» **WHAT IS EXPECTED**:
The answer must consist of every line below that contains the word "model".

» **DATA SHOWN**:
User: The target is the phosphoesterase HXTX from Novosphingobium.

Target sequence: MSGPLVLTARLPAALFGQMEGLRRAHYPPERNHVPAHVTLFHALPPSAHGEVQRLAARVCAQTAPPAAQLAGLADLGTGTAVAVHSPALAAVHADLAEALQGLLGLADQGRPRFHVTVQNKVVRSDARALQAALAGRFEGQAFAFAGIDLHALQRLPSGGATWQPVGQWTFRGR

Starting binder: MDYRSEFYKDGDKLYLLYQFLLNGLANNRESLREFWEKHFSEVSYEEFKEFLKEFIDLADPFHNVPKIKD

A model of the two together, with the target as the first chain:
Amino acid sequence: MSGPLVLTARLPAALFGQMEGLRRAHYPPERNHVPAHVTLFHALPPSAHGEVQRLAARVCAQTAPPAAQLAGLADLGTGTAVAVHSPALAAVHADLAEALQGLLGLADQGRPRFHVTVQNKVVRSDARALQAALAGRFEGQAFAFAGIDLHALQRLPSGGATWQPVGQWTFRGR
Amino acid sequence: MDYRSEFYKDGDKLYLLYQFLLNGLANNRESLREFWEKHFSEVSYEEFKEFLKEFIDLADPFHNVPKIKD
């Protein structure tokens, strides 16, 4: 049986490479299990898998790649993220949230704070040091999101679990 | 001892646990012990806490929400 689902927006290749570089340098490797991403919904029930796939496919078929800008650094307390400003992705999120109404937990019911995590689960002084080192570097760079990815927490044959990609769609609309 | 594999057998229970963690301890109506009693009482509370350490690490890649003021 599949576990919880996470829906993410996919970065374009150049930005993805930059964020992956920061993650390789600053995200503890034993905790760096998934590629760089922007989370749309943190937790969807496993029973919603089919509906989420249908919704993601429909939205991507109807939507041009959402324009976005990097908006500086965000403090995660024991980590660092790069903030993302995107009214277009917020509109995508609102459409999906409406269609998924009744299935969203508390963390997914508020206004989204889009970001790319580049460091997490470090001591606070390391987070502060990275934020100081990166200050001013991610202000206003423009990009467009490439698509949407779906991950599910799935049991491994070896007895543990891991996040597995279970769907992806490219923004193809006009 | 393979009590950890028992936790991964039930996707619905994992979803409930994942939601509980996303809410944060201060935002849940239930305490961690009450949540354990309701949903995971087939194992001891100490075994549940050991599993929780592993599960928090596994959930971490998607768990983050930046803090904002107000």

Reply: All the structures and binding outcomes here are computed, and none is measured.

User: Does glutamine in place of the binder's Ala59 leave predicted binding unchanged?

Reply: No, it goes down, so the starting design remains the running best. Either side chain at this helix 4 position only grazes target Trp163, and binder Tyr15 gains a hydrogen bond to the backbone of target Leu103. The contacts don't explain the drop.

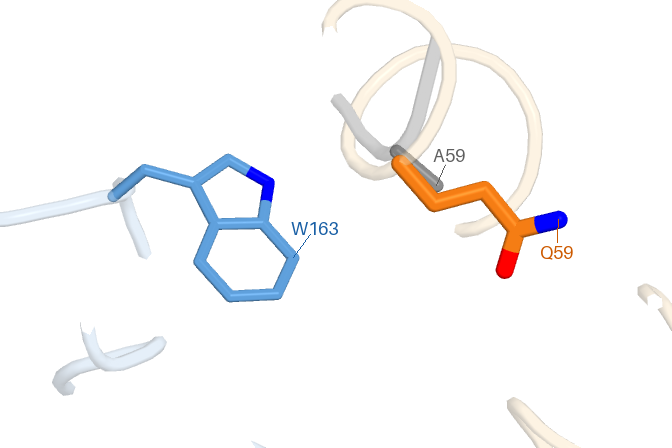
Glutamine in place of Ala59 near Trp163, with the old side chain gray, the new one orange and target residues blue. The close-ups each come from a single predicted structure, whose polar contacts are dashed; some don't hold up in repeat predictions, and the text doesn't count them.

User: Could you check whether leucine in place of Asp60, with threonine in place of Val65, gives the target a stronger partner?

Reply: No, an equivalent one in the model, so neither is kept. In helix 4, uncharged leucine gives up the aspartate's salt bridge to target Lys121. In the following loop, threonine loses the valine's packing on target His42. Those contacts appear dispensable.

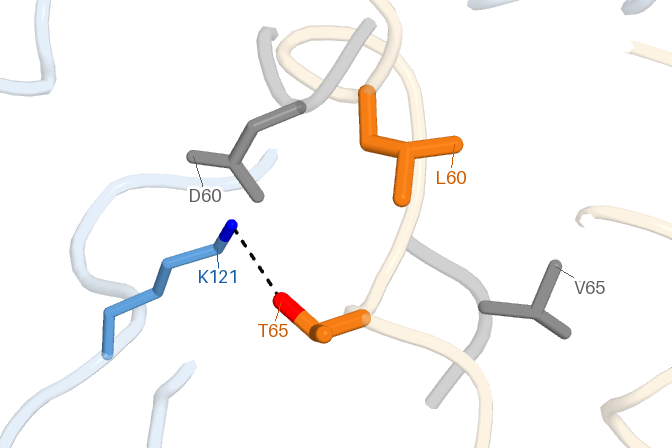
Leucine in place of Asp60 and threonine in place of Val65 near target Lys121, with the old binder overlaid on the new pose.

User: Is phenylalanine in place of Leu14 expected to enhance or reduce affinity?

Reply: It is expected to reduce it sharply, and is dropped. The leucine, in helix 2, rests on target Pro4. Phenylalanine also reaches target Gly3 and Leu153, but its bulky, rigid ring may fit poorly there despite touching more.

» **SOLUTION TO THIS TASK**:
A model of the two together, with the target as the first chain:
Reply: No, an equivalent one in the model, so neither is kept. In helix 4, uncharged leucine gives up the aspartate's salt bridge to target Lys121. In the following loop, threonine loses the valine's packing on target His42. Those contacts appear dispensable.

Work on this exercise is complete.